TASK DESCRIPTION — Go to the line below containing "The target is the" and print exactly from there through the line containing "16, 4: 089994779990992303992604989701606690999306995950", both included. Print nothing else.

RECORD EXTRACTS —
----

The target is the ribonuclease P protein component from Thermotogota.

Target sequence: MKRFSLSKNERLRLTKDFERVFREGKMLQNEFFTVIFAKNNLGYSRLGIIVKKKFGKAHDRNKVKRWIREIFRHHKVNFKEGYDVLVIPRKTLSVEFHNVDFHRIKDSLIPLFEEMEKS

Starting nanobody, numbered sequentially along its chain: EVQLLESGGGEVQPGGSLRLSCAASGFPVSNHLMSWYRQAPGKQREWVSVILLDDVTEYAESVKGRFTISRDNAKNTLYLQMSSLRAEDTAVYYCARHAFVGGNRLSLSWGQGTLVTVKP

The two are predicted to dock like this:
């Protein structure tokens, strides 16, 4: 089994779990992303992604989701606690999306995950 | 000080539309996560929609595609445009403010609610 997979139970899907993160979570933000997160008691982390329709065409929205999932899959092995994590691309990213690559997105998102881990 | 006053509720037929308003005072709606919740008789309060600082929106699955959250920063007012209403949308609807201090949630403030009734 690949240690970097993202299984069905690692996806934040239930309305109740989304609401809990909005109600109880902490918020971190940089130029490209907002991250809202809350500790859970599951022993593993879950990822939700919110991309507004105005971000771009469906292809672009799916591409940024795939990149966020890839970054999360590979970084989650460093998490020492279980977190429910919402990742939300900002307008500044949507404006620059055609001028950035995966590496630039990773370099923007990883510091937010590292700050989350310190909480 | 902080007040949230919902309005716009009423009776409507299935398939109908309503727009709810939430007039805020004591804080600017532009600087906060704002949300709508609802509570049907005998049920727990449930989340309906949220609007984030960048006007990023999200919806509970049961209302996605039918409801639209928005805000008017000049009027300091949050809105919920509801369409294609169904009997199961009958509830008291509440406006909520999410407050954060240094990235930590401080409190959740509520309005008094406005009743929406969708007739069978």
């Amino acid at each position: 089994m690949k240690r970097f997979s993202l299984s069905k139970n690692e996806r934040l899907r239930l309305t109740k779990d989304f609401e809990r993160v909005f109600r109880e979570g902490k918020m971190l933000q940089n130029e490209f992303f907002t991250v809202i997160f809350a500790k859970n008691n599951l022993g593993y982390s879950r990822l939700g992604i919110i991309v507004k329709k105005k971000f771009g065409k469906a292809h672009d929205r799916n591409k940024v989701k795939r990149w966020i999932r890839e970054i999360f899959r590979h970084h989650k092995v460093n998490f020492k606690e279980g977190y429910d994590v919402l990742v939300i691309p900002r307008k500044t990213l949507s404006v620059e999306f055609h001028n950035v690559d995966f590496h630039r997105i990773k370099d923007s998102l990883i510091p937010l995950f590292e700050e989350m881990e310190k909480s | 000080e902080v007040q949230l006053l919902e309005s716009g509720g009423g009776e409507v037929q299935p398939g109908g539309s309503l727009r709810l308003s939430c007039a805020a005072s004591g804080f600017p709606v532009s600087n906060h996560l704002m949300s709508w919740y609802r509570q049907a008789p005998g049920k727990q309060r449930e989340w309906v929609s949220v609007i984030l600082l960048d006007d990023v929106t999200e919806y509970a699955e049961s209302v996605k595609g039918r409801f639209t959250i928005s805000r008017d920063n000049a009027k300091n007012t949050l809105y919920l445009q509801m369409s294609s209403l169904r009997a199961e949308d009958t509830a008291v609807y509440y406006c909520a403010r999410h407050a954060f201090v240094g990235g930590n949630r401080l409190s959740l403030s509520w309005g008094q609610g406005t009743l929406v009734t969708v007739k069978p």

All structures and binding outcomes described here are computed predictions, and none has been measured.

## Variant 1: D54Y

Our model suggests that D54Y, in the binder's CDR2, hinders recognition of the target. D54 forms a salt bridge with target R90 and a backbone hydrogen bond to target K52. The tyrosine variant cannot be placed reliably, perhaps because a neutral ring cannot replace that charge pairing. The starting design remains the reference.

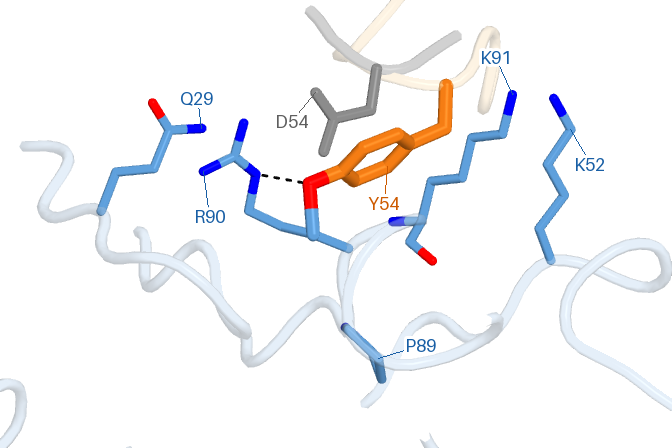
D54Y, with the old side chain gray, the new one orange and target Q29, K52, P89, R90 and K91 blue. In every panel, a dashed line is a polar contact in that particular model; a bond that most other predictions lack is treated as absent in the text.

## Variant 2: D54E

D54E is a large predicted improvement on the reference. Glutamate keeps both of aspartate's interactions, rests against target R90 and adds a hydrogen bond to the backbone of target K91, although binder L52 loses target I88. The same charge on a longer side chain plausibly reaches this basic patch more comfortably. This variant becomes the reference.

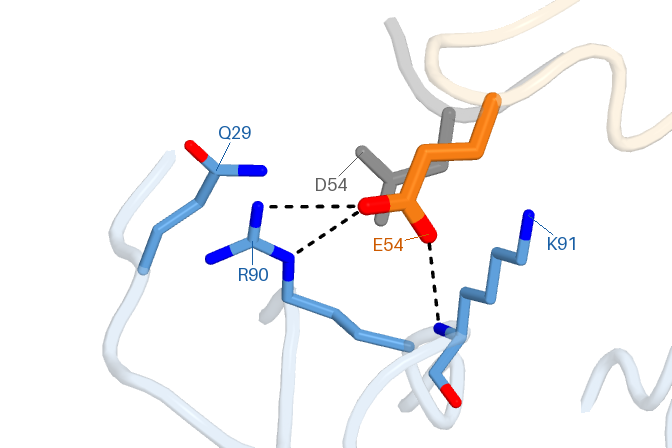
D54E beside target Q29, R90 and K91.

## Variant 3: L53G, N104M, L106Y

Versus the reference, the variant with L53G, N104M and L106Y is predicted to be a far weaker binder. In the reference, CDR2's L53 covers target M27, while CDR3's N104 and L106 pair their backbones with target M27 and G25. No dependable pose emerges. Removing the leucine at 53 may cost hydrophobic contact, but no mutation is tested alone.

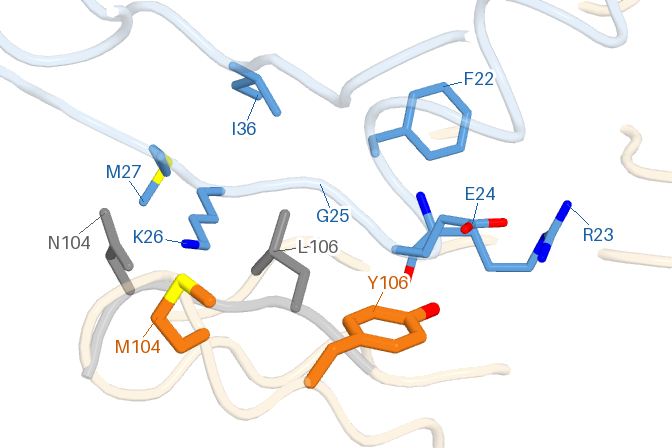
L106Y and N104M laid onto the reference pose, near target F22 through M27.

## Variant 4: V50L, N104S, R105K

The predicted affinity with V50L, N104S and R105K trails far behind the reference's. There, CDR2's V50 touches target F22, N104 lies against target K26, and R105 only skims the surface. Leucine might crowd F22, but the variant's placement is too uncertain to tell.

----

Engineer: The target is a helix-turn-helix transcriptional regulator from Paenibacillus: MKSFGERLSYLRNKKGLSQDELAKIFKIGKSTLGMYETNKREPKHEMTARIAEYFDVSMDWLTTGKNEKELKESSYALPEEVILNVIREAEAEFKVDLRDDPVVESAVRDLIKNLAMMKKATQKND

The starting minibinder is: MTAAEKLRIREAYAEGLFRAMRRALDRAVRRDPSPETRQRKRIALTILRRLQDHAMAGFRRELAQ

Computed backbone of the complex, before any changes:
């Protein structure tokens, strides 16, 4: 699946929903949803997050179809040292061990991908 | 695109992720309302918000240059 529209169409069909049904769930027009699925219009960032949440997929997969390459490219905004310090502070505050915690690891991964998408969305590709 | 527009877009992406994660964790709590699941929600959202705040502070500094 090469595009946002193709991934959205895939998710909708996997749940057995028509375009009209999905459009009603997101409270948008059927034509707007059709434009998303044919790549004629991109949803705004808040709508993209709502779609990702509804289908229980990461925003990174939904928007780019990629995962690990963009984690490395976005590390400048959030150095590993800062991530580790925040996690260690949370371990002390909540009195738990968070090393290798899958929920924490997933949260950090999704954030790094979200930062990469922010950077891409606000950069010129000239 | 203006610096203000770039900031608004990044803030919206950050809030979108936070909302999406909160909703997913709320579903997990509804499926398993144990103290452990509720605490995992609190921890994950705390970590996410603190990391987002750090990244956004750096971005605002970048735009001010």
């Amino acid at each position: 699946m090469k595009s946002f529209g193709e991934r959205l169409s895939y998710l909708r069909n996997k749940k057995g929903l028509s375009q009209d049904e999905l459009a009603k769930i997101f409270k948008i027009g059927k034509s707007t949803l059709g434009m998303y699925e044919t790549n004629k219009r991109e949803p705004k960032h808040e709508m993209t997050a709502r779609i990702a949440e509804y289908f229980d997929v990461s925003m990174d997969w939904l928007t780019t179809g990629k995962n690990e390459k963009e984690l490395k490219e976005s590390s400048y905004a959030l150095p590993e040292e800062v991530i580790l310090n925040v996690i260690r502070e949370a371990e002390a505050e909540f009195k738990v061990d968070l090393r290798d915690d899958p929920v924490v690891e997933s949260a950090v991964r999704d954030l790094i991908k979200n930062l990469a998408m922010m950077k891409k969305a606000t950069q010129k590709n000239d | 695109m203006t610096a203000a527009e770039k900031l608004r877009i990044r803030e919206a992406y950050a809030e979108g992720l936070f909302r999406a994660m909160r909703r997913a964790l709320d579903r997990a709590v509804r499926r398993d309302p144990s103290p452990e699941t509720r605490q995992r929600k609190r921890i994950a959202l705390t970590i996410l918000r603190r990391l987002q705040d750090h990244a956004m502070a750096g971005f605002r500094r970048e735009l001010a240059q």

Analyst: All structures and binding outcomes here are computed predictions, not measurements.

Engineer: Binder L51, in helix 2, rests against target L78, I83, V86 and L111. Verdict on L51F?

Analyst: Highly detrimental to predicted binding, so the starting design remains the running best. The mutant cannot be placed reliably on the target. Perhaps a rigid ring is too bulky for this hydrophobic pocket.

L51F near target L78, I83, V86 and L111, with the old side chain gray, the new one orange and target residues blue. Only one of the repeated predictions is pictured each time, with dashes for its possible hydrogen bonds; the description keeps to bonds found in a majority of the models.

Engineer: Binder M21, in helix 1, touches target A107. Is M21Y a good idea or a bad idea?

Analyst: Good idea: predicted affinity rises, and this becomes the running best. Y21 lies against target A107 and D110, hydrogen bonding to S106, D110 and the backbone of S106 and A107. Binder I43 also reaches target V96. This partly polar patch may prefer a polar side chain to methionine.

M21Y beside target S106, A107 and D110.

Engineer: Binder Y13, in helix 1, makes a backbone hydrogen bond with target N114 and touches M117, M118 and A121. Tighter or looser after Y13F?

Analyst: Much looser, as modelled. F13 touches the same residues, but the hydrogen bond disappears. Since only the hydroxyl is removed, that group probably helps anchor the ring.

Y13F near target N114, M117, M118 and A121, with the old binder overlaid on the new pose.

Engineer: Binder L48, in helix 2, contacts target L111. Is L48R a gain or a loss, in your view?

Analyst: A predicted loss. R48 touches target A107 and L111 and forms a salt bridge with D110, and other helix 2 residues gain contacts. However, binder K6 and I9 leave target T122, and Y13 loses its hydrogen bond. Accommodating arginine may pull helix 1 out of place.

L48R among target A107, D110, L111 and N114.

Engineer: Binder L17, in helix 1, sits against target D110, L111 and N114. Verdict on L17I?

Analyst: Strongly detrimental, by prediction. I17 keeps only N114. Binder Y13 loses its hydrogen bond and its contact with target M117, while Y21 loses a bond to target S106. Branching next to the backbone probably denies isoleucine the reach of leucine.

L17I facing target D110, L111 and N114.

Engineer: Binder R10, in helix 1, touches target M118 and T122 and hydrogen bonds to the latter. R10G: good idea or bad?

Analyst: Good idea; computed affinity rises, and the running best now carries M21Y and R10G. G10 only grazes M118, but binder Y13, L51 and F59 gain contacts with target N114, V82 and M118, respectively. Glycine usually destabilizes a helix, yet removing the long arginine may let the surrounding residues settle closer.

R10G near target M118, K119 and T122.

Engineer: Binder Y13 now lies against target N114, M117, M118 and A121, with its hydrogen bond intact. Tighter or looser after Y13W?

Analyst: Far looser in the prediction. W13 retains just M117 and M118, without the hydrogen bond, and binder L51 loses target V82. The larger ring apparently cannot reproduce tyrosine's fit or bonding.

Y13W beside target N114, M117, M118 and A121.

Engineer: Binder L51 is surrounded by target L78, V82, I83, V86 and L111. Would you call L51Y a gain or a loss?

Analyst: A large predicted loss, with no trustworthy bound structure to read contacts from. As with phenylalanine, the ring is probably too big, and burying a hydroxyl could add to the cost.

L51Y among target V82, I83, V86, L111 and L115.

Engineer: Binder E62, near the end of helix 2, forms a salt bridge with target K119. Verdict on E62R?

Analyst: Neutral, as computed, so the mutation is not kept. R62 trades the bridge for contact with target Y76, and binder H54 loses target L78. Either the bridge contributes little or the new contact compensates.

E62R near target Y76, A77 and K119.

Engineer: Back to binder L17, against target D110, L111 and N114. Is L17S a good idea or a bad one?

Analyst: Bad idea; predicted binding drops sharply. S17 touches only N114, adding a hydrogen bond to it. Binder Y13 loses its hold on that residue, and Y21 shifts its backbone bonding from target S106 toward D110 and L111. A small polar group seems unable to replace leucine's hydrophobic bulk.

----

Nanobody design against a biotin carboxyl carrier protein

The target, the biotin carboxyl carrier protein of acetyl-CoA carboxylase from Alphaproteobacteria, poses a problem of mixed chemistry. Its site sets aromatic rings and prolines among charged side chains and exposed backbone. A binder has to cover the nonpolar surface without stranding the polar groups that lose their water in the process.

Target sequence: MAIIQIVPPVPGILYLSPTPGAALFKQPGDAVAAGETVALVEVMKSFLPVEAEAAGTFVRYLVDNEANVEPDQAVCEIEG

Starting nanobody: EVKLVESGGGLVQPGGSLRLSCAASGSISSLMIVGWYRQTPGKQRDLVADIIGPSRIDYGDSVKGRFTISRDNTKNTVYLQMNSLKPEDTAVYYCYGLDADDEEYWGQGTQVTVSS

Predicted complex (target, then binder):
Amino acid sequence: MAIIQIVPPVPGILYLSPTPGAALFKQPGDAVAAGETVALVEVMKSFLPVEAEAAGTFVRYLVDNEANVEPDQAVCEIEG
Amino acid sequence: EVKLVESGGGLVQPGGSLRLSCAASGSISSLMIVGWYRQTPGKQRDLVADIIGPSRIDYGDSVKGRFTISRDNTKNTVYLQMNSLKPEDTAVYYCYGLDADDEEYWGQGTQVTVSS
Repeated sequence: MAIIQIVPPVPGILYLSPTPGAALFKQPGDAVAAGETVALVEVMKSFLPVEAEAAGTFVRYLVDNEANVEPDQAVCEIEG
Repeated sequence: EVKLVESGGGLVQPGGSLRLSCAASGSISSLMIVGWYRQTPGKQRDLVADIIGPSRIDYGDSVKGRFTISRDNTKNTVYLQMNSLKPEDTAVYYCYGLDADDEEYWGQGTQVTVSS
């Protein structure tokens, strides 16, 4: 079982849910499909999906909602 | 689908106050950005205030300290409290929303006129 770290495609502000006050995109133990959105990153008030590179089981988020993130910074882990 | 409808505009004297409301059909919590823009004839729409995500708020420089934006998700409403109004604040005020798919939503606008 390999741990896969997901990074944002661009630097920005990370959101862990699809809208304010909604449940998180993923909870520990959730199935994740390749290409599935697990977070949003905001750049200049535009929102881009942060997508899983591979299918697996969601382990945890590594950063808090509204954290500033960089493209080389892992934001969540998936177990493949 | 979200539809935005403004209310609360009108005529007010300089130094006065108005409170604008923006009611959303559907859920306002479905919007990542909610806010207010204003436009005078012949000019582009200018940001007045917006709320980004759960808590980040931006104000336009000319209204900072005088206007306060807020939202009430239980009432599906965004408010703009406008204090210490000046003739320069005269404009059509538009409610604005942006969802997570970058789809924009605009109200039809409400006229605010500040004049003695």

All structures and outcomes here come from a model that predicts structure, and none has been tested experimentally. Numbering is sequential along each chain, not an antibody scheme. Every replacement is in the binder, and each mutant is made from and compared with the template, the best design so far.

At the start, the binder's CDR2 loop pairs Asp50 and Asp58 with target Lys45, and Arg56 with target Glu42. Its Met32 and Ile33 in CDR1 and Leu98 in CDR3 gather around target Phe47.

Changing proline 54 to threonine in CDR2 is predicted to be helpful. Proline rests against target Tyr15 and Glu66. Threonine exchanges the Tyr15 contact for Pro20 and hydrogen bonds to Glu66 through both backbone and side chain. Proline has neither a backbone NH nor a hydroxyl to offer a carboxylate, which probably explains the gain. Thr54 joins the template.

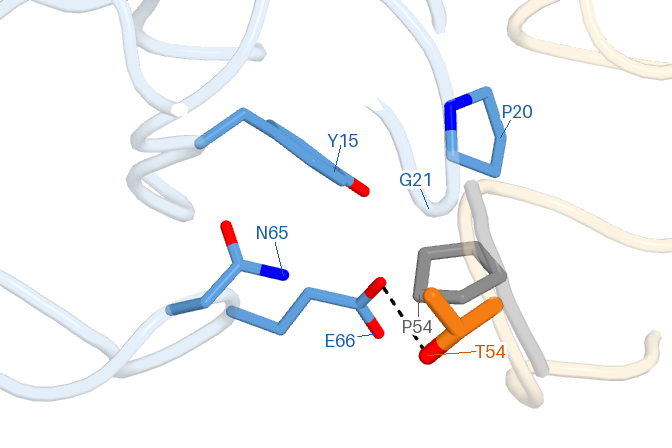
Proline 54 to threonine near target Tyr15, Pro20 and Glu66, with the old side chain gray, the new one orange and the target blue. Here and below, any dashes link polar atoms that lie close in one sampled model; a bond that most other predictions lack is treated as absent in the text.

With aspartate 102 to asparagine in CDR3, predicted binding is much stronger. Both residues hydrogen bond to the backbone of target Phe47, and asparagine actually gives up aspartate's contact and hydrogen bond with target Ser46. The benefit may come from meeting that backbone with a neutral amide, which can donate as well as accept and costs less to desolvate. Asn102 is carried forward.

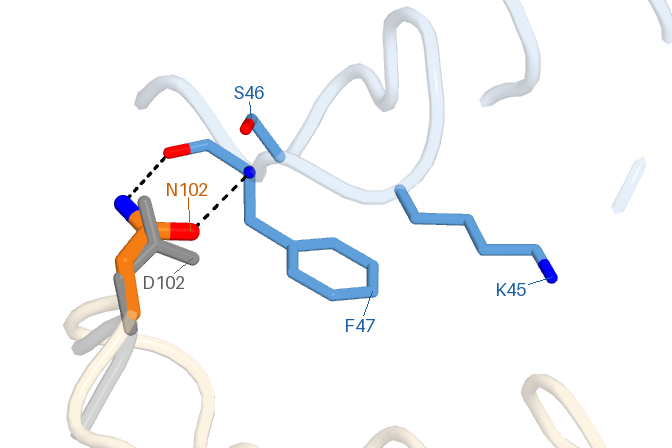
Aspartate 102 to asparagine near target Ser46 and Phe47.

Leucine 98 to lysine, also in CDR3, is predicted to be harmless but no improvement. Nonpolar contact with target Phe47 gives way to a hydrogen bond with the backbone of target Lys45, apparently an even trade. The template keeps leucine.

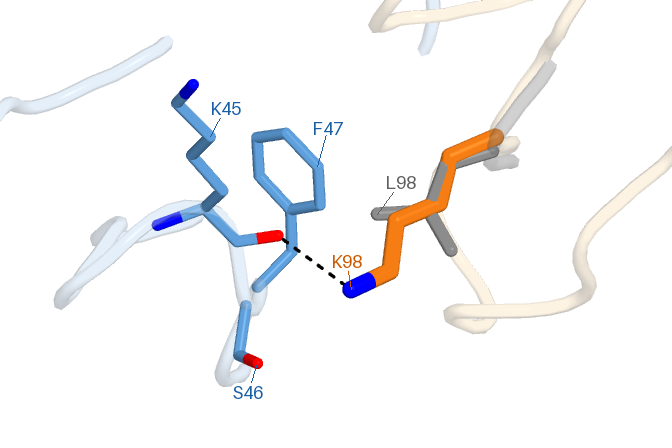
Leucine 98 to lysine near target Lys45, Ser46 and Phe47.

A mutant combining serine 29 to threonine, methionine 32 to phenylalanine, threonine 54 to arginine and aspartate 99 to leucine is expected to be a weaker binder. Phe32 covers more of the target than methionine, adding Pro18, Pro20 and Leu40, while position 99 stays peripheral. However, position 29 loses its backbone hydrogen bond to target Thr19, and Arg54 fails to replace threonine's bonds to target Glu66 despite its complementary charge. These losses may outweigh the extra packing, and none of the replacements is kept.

----

EXERCISE OUTPUT —
The target is the ribonuclease P protein component from Thermotogota.

Target sequence: MKRFSLSKNERLRLTKDFERVFREGKMLQNEFFTVIFAKNNLGYSRLGIIVKKKFGKAHDRNKVKRWIREIFRHHKVNFKEGYDVLVIPRKTLSVEFHNVDFHRIKDSLIPLFEEMEKS

Starting nanobody, numbered sequentially along its chain: EVQLLESGGGEVQPGGSLRLSCAASGFPVSNHLMSWYRQAPGKQREWVSVILLDDVTEYAESVKGRFTISRDNAKNTLYLQMSSLRAEDTAVYYCARHAFVGGNRLSLSWGQGTLVTVKP

The two are predicted to dock like this:
């Protein structure tokens, strides 16, 4: 089994779990992303992604989701606690999306995950 | 000080539309996560929609595609445009403010609610 997979139970899907993160979570933000997160008691982390329709065409929205999932899959092995994590691309990213690559997105998102881990 | 006053509720037929308003005072709606919740008789309060600082929106699955959250920063007012209403949308609807201090949630403030009734 690949240690970097993202299984069905690692996806934040239930309305109740989304609401809990909005109600109880902490918020971190940089130029490209907002991250809202809350500790859970599951022993593993879950990822939700919110991309507004105005971000771009469906292809672009799916591409940024795939990149966020890839970054999360590979970084989650460093998490020492279980977190429910919402990742939300900002307008500044949507404006620059055609001028950035995966590496630039990773370099923007990883510091937010590292700050989350310190909480 | 902080007040949230919902309005716009009423009776409507299935398939109908309503727009709810939430007039805020004591804080600017532009600087906060704002949300709508609802509570049907005998049920727990449930989340309906949220609007984030960048006007990023999200919806509970049961209302996605039918409801639209928005805000008017000049009027300091949050809105919920509801369409294609169904009997199961009958509830008291509440406006909520999410407050954060240094990235930590401080409190959740509520309005008094406005009743929406969708007739069978």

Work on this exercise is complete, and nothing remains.